I then finished up showing how to break encrypted filesystems using the cold boot attack. The University of Princeton has an excellent white paper, video and software on how to make this possible. The idea is simple- read the contents of RAM immediately after a shutdown, then use software to search through that memory dump finding a passphrase used on the encrypted filesystem. The only problem with this attack, is the limited scope of software in which it is effective against.
The idea is simple. Because you still have access to the target machine, rather than doing a cold boot attack, memory dumps and additional processing on the RAM dump, install a different boot loader that contains a key logger. When the target enters the encryption passphrase on his machine, the key logger will have grabbed every key stroke, either saving it somewhere on disk for later retrieval, sending it over the Internet to the attacker, or whatever is necessary to get the passphrase.
THIS WILL WORK ON ANY OPERATING SYSTEM AND IS EFFECTIVE AGAINST ANY FILESYSTEM ENCRYPTION SOFTWARE!
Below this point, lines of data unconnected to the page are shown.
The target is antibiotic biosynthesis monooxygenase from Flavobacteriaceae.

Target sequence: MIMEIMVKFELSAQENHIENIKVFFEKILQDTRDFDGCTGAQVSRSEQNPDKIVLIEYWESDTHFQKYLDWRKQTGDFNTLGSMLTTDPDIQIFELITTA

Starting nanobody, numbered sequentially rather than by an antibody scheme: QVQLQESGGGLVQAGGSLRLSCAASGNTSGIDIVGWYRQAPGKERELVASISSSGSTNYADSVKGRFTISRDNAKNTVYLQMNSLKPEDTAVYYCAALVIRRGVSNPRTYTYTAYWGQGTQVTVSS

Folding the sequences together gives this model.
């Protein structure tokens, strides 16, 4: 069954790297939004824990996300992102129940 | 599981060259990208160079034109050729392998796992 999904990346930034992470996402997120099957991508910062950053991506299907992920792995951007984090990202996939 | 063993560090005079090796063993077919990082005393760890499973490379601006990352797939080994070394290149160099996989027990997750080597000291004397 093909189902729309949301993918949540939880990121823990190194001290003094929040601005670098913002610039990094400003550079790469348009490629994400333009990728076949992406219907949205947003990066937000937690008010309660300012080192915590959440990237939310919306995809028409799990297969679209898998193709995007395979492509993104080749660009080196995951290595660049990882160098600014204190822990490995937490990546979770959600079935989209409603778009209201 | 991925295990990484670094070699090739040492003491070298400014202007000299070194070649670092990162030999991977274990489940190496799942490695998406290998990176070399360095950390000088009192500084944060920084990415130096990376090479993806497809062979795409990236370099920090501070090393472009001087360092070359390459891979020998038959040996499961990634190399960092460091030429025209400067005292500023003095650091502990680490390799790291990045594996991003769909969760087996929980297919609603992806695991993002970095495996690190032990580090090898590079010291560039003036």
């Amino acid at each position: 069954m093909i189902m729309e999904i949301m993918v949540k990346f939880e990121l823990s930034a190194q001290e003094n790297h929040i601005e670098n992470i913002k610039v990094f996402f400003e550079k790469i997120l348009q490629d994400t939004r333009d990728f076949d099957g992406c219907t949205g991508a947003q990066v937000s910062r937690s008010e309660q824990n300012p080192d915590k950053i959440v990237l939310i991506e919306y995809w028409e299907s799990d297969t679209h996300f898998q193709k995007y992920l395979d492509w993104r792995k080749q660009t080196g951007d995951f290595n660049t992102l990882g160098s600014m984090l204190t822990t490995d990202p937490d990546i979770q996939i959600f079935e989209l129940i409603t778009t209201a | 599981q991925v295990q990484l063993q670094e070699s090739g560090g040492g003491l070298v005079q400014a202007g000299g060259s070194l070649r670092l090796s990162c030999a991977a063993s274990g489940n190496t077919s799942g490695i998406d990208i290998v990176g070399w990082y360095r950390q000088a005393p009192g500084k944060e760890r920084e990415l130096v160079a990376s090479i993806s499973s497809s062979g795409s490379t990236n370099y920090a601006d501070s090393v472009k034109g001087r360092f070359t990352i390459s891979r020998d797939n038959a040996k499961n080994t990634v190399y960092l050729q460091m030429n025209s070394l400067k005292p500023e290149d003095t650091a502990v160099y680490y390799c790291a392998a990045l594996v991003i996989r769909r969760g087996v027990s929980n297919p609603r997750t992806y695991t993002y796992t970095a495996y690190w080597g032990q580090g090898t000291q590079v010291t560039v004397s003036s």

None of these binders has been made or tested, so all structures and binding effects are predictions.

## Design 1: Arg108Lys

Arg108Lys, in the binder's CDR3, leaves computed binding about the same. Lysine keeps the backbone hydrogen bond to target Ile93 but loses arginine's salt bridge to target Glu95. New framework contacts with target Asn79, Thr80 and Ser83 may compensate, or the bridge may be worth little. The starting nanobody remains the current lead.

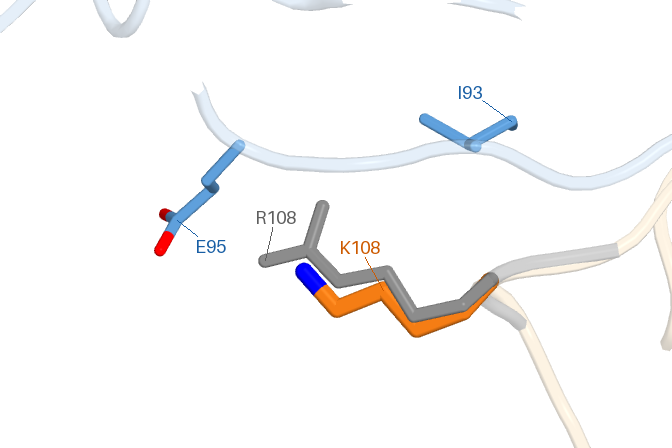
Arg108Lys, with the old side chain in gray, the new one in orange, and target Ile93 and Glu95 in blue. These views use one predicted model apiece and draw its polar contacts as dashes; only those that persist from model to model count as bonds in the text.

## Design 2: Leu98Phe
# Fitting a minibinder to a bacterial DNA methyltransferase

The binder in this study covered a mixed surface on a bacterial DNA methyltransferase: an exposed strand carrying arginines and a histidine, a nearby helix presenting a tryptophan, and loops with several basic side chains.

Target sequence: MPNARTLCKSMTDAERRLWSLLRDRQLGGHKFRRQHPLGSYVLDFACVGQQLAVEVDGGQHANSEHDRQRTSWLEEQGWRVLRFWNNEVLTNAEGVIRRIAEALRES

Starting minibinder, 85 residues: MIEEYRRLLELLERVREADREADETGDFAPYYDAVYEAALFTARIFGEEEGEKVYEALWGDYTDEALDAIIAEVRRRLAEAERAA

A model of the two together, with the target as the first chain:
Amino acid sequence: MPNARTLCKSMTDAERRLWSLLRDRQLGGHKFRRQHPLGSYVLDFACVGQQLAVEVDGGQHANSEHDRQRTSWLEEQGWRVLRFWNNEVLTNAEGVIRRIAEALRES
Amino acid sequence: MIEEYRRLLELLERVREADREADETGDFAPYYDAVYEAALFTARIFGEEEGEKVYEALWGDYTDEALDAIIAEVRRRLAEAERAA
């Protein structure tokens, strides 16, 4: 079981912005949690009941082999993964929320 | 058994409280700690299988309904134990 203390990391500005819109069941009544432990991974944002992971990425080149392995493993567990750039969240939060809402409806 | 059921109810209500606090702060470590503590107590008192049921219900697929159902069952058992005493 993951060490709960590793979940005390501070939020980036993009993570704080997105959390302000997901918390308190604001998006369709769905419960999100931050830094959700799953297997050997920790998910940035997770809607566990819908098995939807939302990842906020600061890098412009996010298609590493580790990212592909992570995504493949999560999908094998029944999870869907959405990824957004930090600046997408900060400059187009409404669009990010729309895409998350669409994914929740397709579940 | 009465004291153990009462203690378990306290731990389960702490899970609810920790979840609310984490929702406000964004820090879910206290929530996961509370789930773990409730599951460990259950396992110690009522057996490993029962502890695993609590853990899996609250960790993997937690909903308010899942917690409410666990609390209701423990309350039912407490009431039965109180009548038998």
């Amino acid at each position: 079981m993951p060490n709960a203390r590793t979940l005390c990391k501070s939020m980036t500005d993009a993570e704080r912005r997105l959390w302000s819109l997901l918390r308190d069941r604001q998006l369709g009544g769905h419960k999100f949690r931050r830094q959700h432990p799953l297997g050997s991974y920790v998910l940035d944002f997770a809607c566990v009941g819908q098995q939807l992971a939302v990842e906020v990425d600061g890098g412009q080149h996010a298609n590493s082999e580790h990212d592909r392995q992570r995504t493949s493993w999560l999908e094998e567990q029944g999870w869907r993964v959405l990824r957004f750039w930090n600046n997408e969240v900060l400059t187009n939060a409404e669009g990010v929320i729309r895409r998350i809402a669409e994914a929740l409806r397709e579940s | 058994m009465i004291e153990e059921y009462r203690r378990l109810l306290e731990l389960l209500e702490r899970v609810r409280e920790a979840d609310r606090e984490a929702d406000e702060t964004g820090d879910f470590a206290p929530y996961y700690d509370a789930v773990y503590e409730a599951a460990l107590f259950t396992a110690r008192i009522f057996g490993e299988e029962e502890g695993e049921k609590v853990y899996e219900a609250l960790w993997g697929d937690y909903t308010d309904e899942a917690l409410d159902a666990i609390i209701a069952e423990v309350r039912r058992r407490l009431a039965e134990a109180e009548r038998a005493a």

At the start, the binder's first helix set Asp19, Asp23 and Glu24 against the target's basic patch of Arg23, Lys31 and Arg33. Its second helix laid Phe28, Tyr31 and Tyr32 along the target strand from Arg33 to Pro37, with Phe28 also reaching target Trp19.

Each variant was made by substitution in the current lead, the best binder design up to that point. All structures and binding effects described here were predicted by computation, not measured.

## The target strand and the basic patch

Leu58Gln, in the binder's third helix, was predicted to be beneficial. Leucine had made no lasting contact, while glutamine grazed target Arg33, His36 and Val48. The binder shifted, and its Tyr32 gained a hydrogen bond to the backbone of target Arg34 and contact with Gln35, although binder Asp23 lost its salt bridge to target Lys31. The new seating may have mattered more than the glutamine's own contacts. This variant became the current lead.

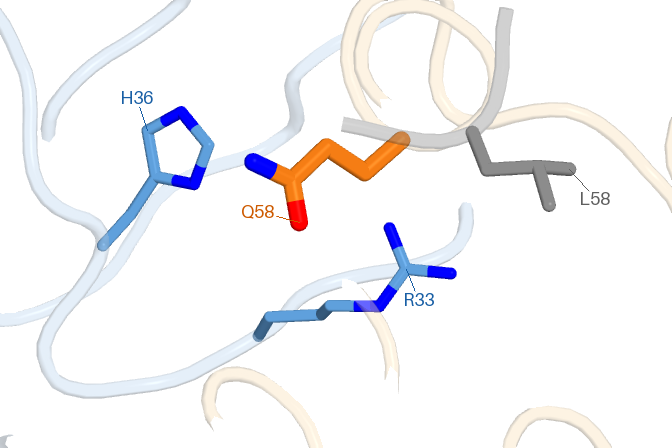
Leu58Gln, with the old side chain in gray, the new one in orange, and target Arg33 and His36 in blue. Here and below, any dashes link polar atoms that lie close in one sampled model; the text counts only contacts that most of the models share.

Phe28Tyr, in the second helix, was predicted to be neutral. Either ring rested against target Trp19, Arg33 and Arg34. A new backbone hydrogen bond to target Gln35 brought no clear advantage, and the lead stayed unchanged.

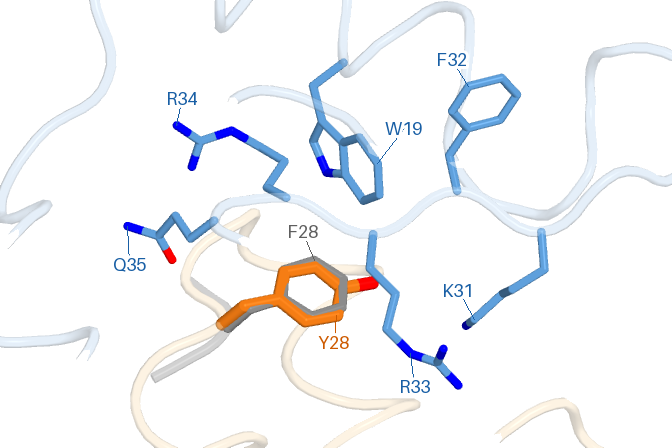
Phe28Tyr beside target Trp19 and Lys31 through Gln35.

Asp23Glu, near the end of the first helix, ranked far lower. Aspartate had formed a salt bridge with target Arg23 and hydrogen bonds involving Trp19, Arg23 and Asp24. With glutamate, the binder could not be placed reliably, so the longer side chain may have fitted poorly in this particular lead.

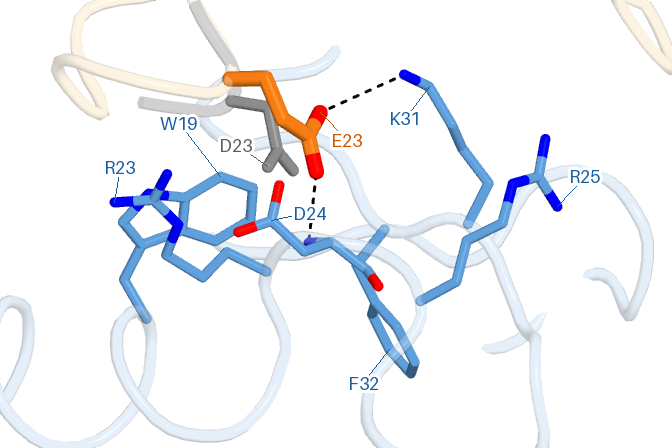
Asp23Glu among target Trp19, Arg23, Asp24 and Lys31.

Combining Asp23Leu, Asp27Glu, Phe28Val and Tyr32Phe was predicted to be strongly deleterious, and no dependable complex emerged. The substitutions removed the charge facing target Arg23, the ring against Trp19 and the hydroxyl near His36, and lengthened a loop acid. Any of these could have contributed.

This is more effective than the cold boot attack, or even the "stoned boot" attack that Bruce Schneier covered earlier this year, but it's still not without its weaknesses. This attack assumes that the target will power on the computer at a later time, and enter the passphrase for the encrypted filesystem. The attacker would not want to actually steal the powered down computer.
This is why it is called "Evil Maid"- you leave your computer in the hotel room, the housekeeping maid comes in to clean your room, but while there, installs the boot loader and key logger, then repowers down your computer. When you return to the hotel room, you power on, enter the passphrase, do you work, or whatever. The next day, when the maid returns, she returns, most likely to either retrieve the key and restore the previous boot loader, erasing her tracks. Now she has access to your data, can image the drive for offline analysis and have all sorts of nasty fun.
This should say something about encrypted filesystems. They really only protect you if the drive is stolen, and the computer has been powered down. Other than that, there is an important security lesson to learn here. If someone has physical access to your computer, with the intent to do harm, there is no stopping them from getting administrative rights on the machine, installing software, archiving data, imaging drives, etc. As a result, this should tell you something valuable: if possible, as in the case with laptops, keep your computer with you in untrusted environments.
There are possible protective measures to protect yourself against such an attack. Storing your computer in a strong box under lock and key might work. Although the attacker only needs to be proficient with lock picks, this is a good first safe measure. Many hotels offer such strong boxes. Second would be hardening your BIOS to help prevent such an attack. Again, just a "speed bump" do a dedicated attacker, but it could be enough to deter. Lastly, because this attack assumes installing software on non-encrypted boot partitions or sectors, getting a hash of the non-encrypted boot partition and storing on a separate USB key could be valuable. Thus, when you travel, before you boot the machine from the hard disk, you could boot from a live CD, and check the hash of the boot sector against the hash stored on your key. Of course, if the attacker ever gets access to your USB key, the hash could be corrupted or modified.
Long story short- don't leave sensitive data on your machine in untrusted environments, such as hotel rooms. Take your computer with you whenever you can and shut it down when not in use.